Advocacy group & trade association

The Fisherfolk Movement (in Filipino – Kilusang Mangingisda ng Pilipinas or KM) is a coalition of eight federation and alliances of small fisherfolk in the Philippines. It was founded in January 2002 in Cebu City, Philippines.

The coalition's agenda is to:
1. stop Fish Trade Liberalization in the Philippines
2. strengthen policies that support sustainable fishery practices in the country
3. forge the broadest unity among the fisherfolk sector in the Philippines.

From its beginning in Banilad, Cebu City, KM as the coalition is now known, has continuously campaigned for the interest of the small and marginalized fisherfolk of the country.

It has championed the cause of the sector through its high-profile campaigns through mobilization, propaganda and education.

It has actively joined Laban ng Masa/ Fight of the Masses(a coalition of political parties and social movement in the Philippines) in its political struggle against what it considers to be the corrupt and inept Arroyo Regime in the Philippines. It sought the ouster of Mrs. Gloria Macapagal Arroyo from the presidency and the establishment of a Transitional Revolutionary Government.

KM's campaign to stop the liberalization of the fishing industry of the Philippines has culminated in the founding of the South East Asia Fisherfolk Movement or SEA-FM. The Asian small fisherfolk was formed in recognition of the need to consolidate its ranks in the region in order for them to protect their livelihood and fishing grounds from the onslaught made by trade liberalization.

== Protests ==
KM and its South East Asian counterparts in December 2005 rallied in Hong Kong at the 6th Ministerial Meeting of the World Trade Organization (WTO). It utilized a "fluvial parade" or the parade of boats and ships in the harbour fronting the convention center where the WTO meeting was being held as the means to protest the ongoing talks that would further enhance international policies on fisheries trade.

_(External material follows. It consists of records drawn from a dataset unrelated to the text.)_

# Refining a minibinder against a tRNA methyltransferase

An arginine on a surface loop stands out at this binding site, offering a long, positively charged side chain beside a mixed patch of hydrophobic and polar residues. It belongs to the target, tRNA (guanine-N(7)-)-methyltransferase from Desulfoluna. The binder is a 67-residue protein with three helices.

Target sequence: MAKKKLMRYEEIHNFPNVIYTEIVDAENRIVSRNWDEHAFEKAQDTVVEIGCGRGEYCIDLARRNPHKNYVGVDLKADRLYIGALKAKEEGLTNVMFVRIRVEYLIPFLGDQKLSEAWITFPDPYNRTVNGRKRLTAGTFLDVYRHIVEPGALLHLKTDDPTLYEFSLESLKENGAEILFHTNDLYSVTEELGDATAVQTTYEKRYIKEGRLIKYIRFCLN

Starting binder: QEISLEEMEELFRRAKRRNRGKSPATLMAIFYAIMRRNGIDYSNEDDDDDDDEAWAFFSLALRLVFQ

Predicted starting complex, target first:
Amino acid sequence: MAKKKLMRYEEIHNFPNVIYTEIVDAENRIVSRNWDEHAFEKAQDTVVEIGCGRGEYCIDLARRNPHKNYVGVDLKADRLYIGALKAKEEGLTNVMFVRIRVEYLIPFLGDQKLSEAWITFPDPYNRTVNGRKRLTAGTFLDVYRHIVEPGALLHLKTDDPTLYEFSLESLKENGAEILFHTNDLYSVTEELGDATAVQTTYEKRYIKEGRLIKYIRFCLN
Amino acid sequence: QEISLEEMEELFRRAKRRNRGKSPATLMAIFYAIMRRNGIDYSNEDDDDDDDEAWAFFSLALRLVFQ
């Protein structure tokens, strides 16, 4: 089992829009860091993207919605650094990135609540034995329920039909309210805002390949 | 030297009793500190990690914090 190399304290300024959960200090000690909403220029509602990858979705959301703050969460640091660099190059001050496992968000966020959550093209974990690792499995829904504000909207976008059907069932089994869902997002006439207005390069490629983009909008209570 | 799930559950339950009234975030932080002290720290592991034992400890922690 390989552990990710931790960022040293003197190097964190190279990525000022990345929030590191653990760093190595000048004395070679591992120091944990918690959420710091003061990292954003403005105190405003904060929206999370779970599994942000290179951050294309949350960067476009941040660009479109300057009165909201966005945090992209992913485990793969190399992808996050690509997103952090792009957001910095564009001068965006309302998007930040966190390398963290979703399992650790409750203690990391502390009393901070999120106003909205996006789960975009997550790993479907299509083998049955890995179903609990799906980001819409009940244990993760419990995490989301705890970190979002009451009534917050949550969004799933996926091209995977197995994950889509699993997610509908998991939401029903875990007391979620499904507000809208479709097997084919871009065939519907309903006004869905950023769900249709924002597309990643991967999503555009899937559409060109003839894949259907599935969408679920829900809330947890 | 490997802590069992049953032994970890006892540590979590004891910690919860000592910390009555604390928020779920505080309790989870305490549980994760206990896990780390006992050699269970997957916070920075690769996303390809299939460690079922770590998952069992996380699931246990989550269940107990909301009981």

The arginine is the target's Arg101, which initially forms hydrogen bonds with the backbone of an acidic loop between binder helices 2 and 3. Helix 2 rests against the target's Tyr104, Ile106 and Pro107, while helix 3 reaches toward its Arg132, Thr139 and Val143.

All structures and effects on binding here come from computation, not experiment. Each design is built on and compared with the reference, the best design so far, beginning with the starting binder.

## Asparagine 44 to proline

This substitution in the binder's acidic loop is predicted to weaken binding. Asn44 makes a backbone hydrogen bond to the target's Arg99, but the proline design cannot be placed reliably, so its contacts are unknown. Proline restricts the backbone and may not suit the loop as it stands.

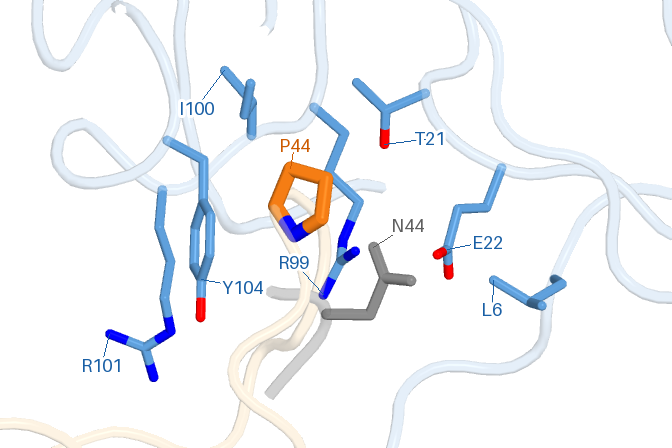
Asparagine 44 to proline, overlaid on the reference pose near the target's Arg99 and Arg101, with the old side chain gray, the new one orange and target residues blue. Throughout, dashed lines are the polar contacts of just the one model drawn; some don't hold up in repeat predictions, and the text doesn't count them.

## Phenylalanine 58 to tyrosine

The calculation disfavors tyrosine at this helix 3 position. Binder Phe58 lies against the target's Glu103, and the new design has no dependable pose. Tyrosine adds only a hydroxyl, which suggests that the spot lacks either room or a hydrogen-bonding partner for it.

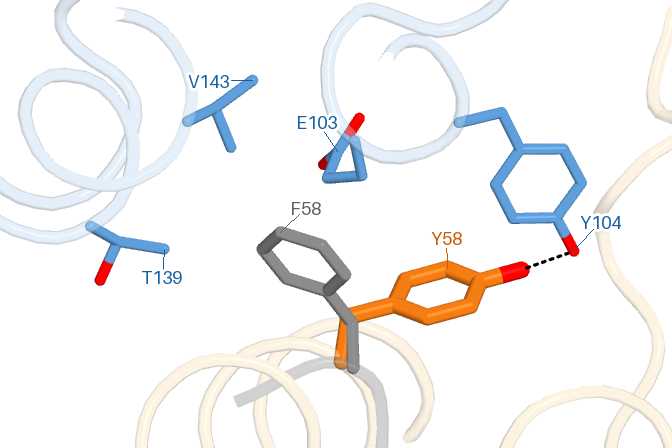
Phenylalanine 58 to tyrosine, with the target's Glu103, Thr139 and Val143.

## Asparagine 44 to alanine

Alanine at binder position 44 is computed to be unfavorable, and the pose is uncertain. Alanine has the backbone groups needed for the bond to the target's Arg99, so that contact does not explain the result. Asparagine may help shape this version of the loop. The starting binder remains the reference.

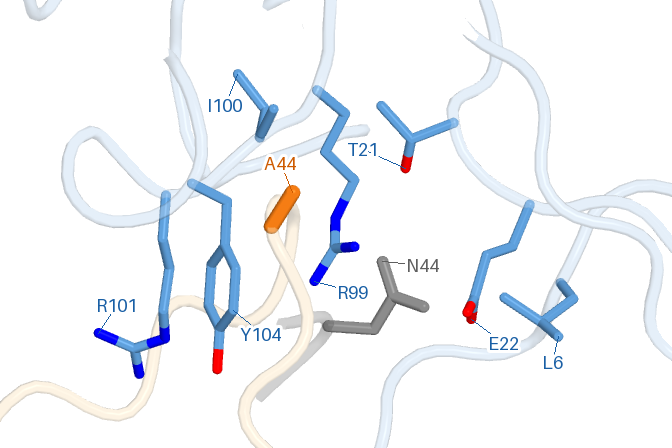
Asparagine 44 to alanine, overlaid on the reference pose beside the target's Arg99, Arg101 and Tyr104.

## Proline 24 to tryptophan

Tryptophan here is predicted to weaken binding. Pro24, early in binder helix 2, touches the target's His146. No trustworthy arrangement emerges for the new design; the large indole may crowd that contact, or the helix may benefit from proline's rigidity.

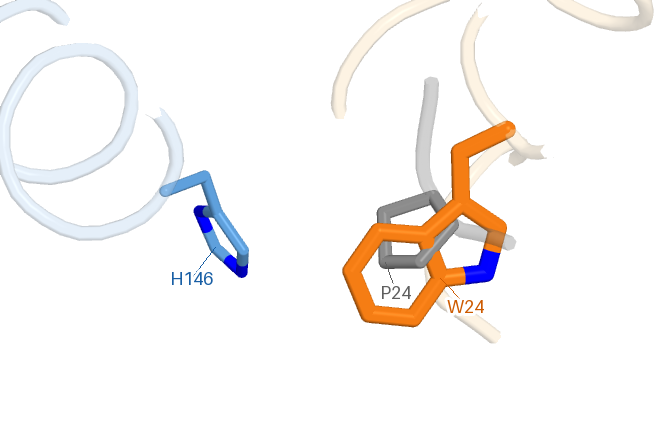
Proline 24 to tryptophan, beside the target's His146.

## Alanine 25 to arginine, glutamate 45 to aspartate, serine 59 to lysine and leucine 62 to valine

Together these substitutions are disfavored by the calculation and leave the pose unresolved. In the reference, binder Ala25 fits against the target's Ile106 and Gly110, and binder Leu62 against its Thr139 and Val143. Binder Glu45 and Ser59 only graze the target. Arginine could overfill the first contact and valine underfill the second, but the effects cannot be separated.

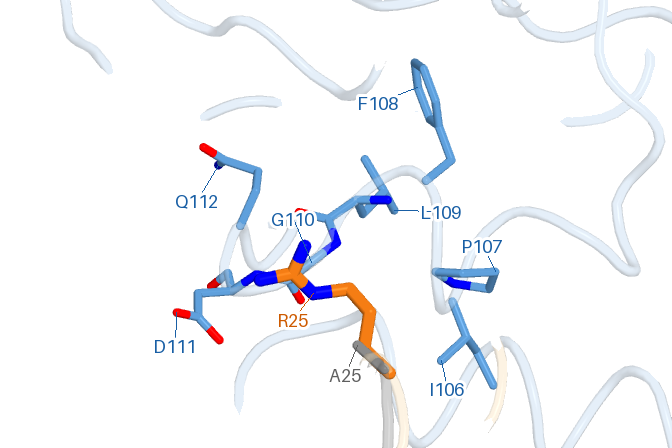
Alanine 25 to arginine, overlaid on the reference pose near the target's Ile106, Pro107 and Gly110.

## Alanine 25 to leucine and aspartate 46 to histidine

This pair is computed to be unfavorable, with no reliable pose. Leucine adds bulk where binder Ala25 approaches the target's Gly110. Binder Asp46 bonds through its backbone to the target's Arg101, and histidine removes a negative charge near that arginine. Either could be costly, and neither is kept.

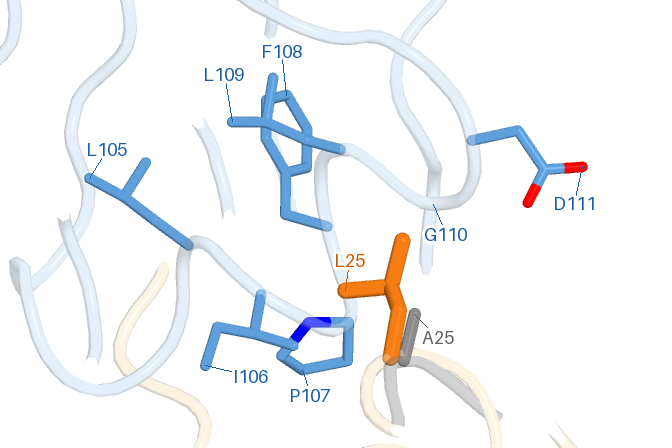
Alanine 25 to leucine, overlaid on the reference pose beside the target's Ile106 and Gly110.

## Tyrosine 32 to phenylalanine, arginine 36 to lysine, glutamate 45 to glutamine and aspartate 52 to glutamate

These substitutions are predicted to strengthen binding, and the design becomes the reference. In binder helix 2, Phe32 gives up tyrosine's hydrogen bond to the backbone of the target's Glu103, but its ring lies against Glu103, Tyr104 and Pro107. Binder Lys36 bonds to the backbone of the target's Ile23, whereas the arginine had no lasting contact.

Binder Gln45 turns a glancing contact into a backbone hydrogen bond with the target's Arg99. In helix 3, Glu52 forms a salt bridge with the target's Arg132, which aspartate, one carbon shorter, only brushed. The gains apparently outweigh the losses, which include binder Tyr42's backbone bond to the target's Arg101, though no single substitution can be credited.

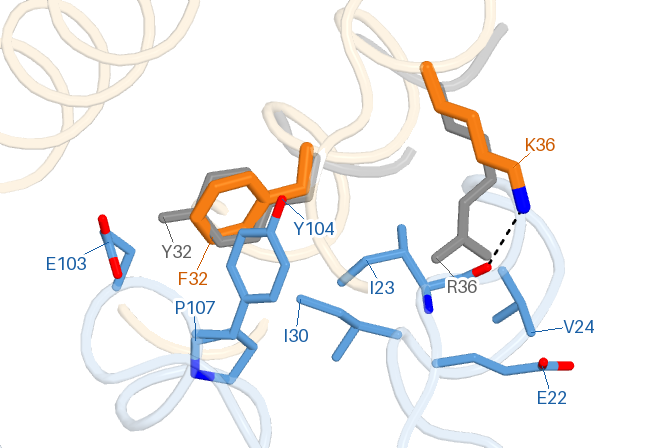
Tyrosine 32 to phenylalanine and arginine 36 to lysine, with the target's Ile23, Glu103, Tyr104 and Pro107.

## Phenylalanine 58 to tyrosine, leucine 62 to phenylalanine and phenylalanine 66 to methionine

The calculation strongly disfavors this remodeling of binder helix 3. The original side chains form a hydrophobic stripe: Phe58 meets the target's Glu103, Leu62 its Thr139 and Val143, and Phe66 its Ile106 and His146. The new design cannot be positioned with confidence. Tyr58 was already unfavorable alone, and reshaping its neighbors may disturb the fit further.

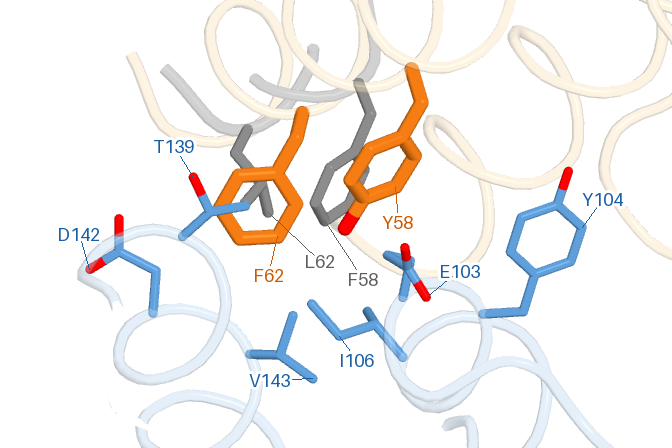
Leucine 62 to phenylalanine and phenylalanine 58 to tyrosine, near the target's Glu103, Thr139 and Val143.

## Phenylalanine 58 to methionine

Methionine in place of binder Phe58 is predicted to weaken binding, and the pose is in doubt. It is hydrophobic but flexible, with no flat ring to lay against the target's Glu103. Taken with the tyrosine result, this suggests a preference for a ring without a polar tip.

In the culmination of its campaign on the so-called Doha development round in 2006, KM again with its allies in the South East Asian region went to Geneva, Switzerland. For the 1st time in Geneva, a water based campaign, using Asian boats (which were crafted in advance by Asian fisherfolk that went to Geneva) was successfully made. The Asian boats were joined by local yachts and campaigners in its campaign in Lake Geneva.